*** Opening of Source data ***
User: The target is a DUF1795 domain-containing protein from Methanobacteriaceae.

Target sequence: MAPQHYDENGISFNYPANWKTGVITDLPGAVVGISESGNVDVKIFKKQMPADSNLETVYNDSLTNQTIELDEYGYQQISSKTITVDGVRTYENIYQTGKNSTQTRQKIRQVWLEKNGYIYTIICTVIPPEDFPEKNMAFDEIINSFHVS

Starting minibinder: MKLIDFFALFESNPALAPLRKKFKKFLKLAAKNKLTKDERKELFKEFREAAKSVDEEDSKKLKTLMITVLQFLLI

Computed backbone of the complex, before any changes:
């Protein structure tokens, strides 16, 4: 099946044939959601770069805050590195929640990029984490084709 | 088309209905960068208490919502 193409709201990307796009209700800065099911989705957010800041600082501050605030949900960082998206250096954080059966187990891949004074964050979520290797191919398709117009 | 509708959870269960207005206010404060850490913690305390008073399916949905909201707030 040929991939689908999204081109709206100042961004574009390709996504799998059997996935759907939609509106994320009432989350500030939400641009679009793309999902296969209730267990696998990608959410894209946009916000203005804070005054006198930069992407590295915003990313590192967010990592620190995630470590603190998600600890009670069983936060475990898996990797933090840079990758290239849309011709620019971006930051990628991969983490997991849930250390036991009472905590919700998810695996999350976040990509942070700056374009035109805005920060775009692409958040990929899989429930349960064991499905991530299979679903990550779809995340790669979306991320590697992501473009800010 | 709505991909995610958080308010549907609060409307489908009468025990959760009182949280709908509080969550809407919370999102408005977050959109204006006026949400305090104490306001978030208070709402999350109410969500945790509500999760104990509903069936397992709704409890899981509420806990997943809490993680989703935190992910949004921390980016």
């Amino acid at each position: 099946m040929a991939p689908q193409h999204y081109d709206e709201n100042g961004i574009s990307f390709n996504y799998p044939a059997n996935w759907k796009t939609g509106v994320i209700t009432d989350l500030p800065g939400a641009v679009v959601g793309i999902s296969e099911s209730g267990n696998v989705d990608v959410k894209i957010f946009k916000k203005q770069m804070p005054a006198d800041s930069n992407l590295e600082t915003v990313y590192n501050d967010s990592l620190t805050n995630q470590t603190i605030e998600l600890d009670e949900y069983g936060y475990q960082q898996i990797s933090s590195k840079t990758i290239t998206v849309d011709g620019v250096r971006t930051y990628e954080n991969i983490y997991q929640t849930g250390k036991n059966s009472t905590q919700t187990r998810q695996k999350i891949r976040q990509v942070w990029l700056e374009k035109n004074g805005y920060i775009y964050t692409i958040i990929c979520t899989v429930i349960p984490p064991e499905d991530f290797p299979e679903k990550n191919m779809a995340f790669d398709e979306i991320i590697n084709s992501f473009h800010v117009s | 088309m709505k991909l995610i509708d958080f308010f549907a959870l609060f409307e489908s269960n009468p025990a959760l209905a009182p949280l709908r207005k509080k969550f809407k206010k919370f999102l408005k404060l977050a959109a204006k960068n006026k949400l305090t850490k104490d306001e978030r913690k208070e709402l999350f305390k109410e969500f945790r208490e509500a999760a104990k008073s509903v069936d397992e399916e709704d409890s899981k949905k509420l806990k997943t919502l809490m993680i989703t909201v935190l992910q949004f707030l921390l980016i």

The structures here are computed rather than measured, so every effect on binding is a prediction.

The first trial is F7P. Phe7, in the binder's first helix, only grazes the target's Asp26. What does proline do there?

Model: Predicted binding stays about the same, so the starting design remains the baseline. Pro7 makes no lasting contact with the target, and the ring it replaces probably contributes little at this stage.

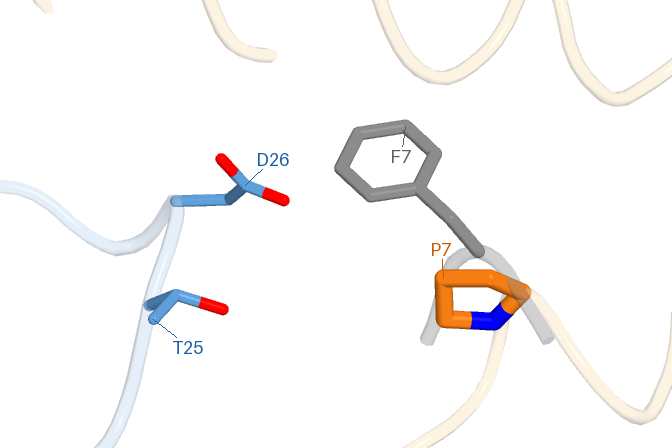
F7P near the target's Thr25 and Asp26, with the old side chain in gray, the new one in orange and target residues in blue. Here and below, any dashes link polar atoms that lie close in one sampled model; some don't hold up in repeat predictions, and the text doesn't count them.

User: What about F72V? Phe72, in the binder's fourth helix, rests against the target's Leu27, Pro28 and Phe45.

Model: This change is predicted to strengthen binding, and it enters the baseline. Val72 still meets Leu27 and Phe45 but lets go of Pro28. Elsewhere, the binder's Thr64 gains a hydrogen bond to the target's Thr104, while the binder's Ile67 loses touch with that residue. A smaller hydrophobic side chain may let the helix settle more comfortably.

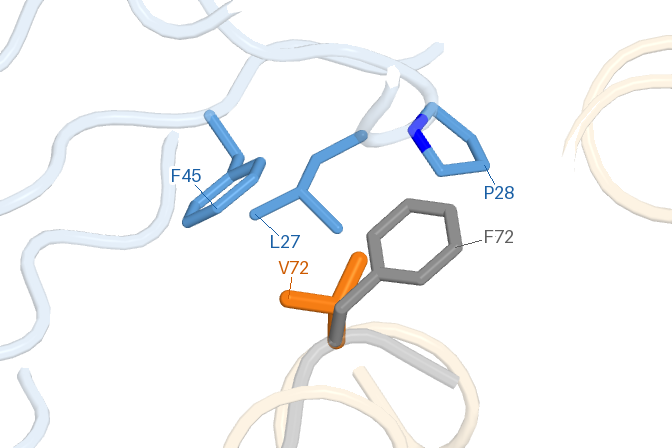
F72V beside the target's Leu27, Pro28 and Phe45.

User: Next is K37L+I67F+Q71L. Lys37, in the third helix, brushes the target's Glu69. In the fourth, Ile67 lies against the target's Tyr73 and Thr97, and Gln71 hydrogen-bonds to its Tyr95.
*** Close of Source data ***
• [What is needed] Repeat the data exactly as given. Keep every picture out of the copy.

• [Output for this exercise]
User: The target is a DUF1795 domain-containing protein from Methanobacteriaceae.

Target sequence: MAPQHYDENGISFNYPANWKTGVITDLPGAVVGISESGNVDVKIFKKQMPADSNLETVYNDSLTNQTIELDEYGYQQISSKTITVDGVRTYENIYQTGKNSTQTRQKIRQVWLEKNGYIYTIICTVIPPEDFPEKNMAFDEIINSFHVS

Starting minibinder: MKLIDFFALFESNPALAPLRKKFKKFLKLAAKNKLTKDERKELFKEFREAAKSVDEEDSKKLKTLMITVLQFLLI

Computed backbone of the complex, before any changes:
């Protein structure tokens, strides 16, 4: 099946044939959601770069805050590195929640990029984490084709 | 088309209905960068208490919502 193409709201990307796009209700800065099911989705957010800041600082501050605030949900960082998206250096954080059966187990891949004074964050979520290797191919398709117009 | 509708959870269960207005206010404060850490913690305390008073399916949905909201707030 040929991939689908999204081109709206100042961004574009390709996504799998059997996935759907939609509106994320009432989350500030939400641009679009793309999902296969209730267990696998990608959410894209946009916000203005804070005054006198930069992407590295915003990313590192967010990592620190995630470590603190998600600890009670069983936060475990898996990797933090840079990758290239849309011709620019971006930051990628991969983490997991849930250390036991009472905590919700998810695996999350976040990509942070700056374009035109805005920060775009692409958040990929899989429930349960064991499905991530299979679903990550779809995340790669979306991320590697992501473009800010 | 709505991909995610958080308010549907609060409307489908009468025990959760009182949280709908509080969550809407919370999102408005977050959109204006006026949400305090104490306001978030208070709402999350109410969500945790509500999760104990509903069936397992709704409890899981509420806990997943809490993680989703935190992910949004921390980016």
């Amino acid at each position: 099946m040929a991939p689908q193409h999204y081109d709206e709201n100042g961004i574009s990307f390709n996504y799998p044939a059997n996935w759907k796009t939609g509106v994320i209700t009432d989350l500030p800065g939400a641009v679009v959601g793309i999902s296969e099911s209730g267990n696998v989705d990608v959410k894209i957010f946009k916000k203005q770069m804070p005054a006198d800041s930069n992407l590295e600082t915003v990313y590192n501050d967010s990592l620190t805050n995630q470590t603190i605030e998600l600890d009670e949900y069983g936060y475990q960082q898996i990797s933090s590195k840079t990758i290239t998206v849309d011709g620019v250096r971006t930051y990628e954080n991969i983490y997991q929640t849930g250390k036991n059966s009472t905590q919700t187990r998810q695996k999350i891949r976040q990509v942070w990029l700056e374009k035109n004074g805005y920060i775009y964050t692409i958040i990929c979520t899989v429930i349960p984490p064991e499905d991530f290797p299979e679903k990550n191919m779809a995340f790669d398709e979306i991320i590697n084709s992501f473009h800010v117009s | 088309m709505k991909l995610i509708d958080f308010f549907a959870l609060f409307e489908s269960n009468p025990a959760l209905a009182p949280l709908r207005k509080k969550f809407k206010k919370f999102l408005k404060l977050a959109a204006k960068n006026k949400l305090t850490k104490d306001e978030r913690k208070e709402l999350f305390k109410e969500f945790r208490e509500a999760a104990k008073s509903v069936d397992e399916e709704d409890s899981k949905k509420l806990k997943t919502l809490m993680i989703t909201v935190l992910q949004f707030l921390l980016i």

The structures here are computed rather than measured, so every effect on binding is a prediction.

The first trial is F7P. Phe7, in the binder's first helix, only grazes the target's Asp26. What does proline do there?

Model: Predicted binding stays about the same, so the starting design remains the baseline. Pro7 makes no lasting contact with the target, and the ring it replaces probably contributes little at this stage.

F7P near the target's Thr25 and Asp26, with the old side chain in gray, the new one in orange and target residues in blue. Here and below, any dashes link polar atoms that lie close in one sampled model; some don't hold up in repeat predictions, and the text doesn't count them.

User: What about F72V? Phe72, in the binder's fourth helix, rests against the target's Leu27, Pro28 and Phe45.

Model: This change is predicted to strengthen binding, and it enters the baseline. Val72 still meets Leu27 and Phe45 but lets go of Pro28. Elsewhere, the binder's Thr64 gains a hydrogen bond to the target's Thr104, while the binder's Ile67 loses touch with that residue. A smaller hydrophobic side chain may let the helix settle more comfortably.

F72V beside the target's Leu27, Pro28 and Phe45.

User: Next is K37L+I67F+Q71L. Lys37, in the third helix, brushes the target's Glu69. In the fourth, Ile67 lies against the target's Tyr73 and Thr97, and Gln71 hydrogen-bonds to its Tyr95.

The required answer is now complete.